In the advert we are shown a subtly cartoon-like picture perfect, I assume continental farm and a CGI anthropomorphic tractor sets off to cross the fields of lettuce (not quite sure what it’s doing as the fields don’t need ploughing as the crops are already growing) and is admonished by the farmer to not block the sunlight with its shadow.
The soundtrack to the advert is Nik Kershaw’s single “I Won’t Let The Sun Go Down On Me”, reached number 2 in the UK singles chart in 1984 and the tractor happily sings the song as it goes about its undefined work.
The word denuded comes to mind about now, as in a song being denuded of its meaning.
Only the chorus of the song (“I won’t let the sun go down on me, I won’t let the sun go down”) is heard in the advert but in actuality the song is a satirical take and reflection on Cold War conflict, dread and potential annihilation.
Always something to choose when you want to imply that you grow happy and healthy lettuces I find.

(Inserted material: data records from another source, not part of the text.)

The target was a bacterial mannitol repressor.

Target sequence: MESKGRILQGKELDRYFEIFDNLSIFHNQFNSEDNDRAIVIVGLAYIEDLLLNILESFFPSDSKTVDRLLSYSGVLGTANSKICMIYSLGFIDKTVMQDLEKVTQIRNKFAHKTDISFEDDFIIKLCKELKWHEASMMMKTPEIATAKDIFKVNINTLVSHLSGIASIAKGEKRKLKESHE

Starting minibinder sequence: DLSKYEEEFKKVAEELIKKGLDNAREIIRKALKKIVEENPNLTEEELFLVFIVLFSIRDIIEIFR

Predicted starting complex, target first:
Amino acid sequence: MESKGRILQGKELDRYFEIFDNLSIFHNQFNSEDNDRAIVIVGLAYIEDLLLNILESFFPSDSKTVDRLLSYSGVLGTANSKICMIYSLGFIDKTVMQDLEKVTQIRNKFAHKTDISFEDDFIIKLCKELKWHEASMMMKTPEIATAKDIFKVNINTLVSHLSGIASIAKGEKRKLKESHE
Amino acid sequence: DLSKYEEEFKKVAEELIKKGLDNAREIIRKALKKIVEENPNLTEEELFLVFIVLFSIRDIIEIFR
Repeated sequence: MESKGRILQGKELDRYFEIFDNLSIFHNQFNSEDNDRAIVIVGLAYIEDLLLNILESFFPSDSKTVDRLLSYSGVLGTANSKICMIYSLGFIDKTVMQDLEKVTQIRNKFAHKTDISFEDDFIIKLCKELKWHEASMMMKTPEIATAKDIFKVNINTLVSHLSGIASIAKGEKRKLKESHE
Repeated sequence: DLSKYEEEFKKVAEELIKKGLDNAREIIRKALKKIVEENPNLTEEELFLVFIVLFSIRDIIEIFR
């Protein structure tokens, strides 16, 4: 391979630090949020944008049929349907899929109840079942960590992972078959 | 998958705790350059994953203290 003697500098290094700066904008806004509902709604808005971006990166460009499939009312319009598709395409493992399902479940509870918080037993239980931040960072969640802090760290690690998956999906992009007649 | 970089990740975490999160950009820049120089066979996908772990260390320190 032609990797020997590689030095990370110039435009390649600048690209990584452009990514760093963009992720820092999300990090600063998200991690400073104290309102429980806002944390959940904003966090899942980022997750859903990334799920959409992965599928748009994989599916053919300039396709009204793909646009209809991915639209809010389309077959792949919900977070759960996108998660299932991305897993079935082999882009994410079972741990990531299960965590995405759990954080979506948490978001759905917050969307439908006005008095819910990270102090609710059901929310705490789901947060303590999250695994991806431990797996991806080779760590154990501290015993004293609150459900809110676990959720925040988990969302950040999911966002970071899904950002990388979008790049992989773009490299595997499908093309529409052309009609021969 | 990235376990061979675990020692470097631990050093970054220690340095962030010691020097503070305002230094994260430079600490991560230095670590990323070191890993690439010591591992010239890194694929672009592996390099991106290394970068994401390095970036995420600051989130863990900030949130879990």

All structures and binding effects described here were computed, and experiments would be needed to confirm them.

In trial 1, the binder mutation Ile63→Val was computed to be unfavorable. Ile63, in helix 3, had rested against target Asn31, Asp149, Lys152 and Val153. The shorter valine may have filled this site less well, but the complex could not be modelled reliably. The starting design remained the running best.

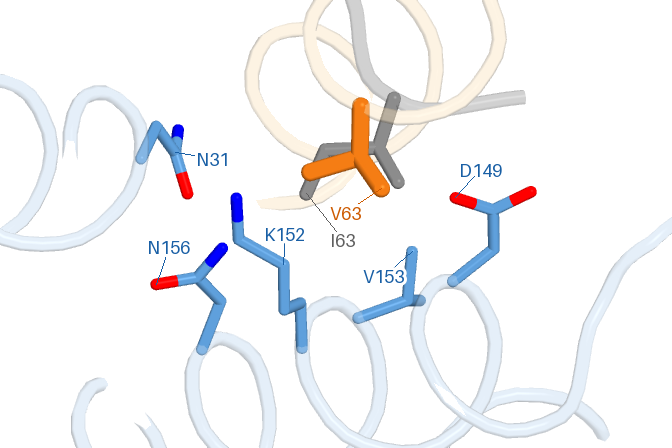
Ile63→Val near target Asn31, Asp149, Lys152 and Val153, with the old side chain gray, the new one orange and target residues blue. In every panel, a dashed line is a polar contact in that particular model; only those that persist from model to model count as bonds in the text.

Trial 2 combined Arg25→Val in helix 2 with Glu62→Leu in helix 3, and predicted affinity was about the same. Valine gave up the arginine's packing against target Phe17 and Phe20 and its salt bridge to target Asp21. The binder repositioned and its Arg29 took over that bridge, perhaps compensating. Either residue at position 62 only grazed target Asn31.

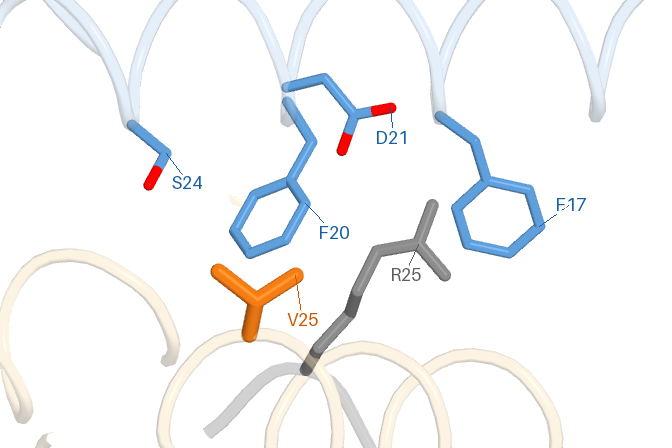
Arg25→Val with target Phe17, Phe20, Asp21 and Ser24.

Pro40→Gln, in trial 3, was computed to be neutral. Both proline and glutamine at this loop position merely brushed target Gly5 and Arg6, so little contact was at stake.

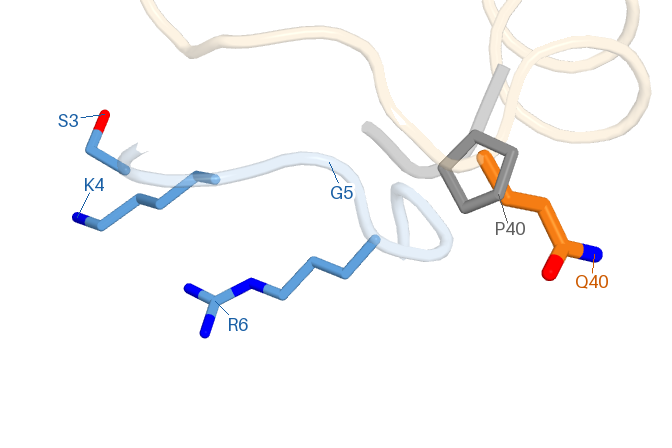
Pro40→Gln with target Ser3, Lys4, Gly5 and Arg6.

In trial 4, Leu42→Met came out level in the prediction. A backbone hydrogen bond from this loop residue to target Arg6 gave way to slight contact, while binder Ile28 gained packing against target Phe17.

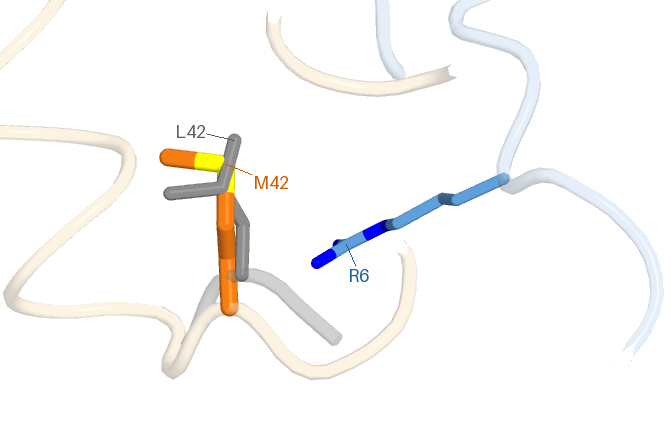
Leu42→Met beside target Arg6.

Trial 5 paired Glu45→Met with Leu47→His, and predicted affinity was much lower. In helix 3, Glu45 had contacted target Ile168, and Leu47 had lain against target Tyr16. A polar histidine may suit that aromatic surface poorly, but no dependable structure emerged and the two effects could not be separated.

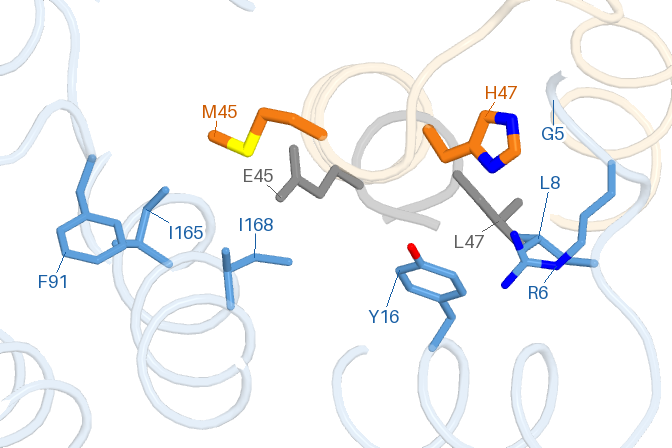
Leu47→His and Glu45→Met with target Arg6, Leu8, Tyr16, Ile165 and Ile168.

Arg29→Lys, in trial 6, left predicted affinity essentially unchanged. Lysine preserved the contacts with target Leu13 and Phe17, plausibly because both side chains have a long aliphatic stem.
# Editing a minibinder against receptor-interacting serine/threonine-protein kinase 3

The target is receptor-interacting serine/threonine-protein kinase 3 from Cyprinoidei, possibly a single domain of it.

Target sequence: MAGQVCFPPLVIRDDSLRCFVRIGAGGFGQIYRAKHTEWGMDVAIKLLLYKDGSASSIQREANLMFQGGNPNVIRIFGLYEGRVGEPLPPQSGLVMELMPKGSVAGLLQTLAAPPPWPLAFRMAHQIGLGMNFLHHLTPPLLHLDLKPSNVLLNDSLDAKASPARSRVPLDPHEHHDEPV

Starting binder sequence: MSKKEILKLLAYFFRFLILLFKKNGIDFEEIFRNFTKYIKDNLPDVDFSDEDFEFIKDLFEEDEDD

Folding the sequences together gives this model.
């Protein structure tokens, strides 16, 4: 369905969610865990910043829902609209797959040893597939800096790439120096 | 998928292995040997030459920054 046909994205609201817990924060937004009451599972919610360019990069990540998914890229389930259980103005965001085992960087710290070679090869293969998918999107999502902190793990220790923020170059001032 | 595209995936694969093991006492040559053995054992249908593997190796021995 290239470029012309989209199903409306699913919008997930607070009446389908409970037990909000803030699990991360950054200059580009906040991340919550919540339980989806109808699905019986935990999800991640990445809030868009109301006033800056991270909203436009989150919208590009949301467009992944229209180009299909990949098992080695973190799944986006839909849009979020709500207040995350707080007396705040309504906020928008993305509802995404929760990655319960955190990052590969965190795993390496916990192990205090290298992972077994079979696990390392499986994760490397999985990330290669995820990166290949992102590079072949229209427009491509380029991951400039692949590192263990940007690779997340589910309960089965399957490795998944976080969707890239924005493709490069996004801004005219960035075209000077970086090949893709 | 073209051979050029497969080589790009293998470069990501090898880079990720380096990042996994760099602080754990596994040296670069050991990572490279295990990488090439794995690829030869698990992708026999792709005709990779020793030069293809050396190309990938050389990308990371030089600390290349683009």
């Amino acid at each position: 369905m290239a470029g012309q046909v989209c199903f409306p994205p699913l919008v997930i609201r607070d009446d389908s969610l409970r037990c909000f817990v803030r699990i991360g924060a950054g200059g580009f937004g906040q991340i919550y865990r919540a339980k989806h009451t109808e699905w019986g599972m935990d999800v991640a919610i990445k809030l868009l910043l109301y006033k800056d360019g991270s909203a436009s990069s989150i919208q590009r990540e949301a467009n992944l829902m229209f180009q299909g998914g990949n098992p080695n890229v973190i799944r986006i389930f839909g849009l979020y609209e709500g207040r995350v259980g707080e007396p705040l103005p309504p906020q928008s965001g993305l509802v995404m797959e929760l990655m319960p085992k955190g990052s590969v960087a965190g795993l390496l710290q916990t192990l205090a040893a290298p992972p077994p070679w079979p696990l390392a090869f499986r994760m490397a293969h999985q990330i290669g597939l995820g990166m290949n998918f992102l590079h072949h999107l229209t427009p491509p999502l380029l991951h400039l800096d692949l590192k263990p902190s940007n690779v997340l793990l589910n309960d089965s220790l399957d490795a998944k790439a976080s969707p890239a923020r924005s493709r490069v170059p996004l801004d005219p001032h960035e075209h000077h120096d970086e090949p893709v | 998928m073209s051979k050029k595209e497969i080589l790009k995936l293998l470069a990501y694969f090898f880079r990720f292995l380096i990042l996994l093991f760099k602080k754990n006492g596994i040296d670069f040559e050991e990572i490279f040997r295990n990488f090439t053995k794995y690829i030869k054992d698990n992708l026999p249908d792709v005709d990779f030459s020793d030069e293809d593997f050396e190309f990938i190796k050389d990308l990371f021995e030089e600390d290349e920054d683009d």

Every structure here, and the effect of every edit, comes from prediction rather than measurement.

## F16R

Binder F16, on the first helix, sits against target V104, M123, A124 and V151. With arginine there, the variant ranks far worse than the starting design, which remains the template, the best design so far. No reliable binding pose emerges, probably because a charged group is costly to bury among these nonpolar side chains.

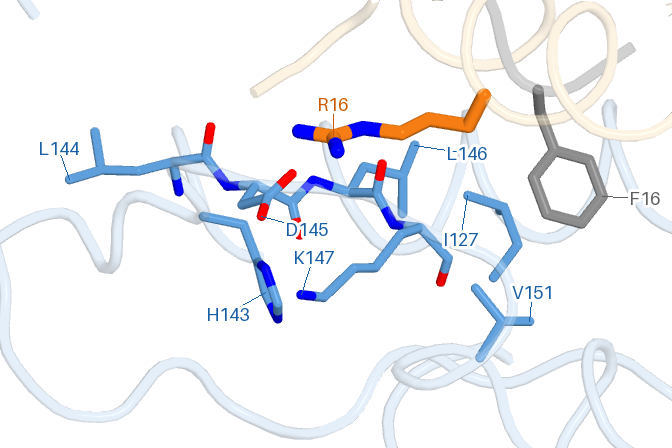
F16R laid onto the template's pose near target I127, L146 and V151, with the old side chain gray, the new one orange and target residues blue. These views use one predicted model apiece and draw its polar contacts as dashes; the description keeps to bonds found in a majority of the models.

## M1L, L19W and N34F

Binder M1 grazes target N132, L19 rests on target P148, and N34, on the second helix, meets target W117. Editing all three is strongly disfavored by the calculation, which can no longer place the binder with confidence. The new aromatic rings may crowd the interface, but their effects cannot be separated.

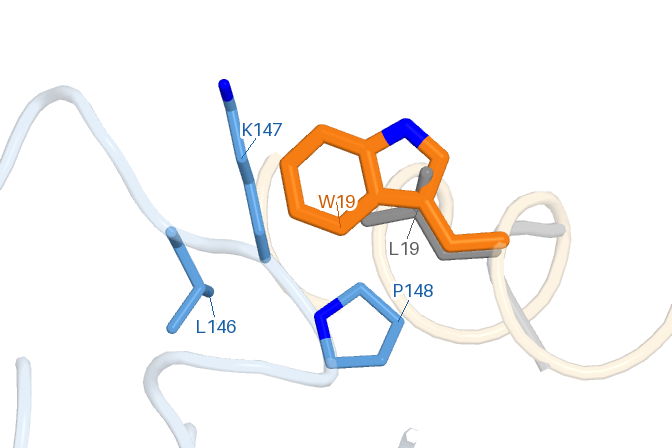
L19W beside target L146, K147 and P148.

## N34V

Below are some of the other lyrics to the song:
“Forty winks in the lobby, make mine a G&T
Then to our favorite hobby, searching for an enemy
Here in our paper houses
Stretching for miles and miles
Old men in stripy trousers rule the world with plastic smiles
Mother nature isn’t in it
Three hundred million years
Goodbye in just a minute,
Gone forever, no more tears
Pinball man, power glutton, vacuum inside his head
Forefinger on the button, is he blue or is he red”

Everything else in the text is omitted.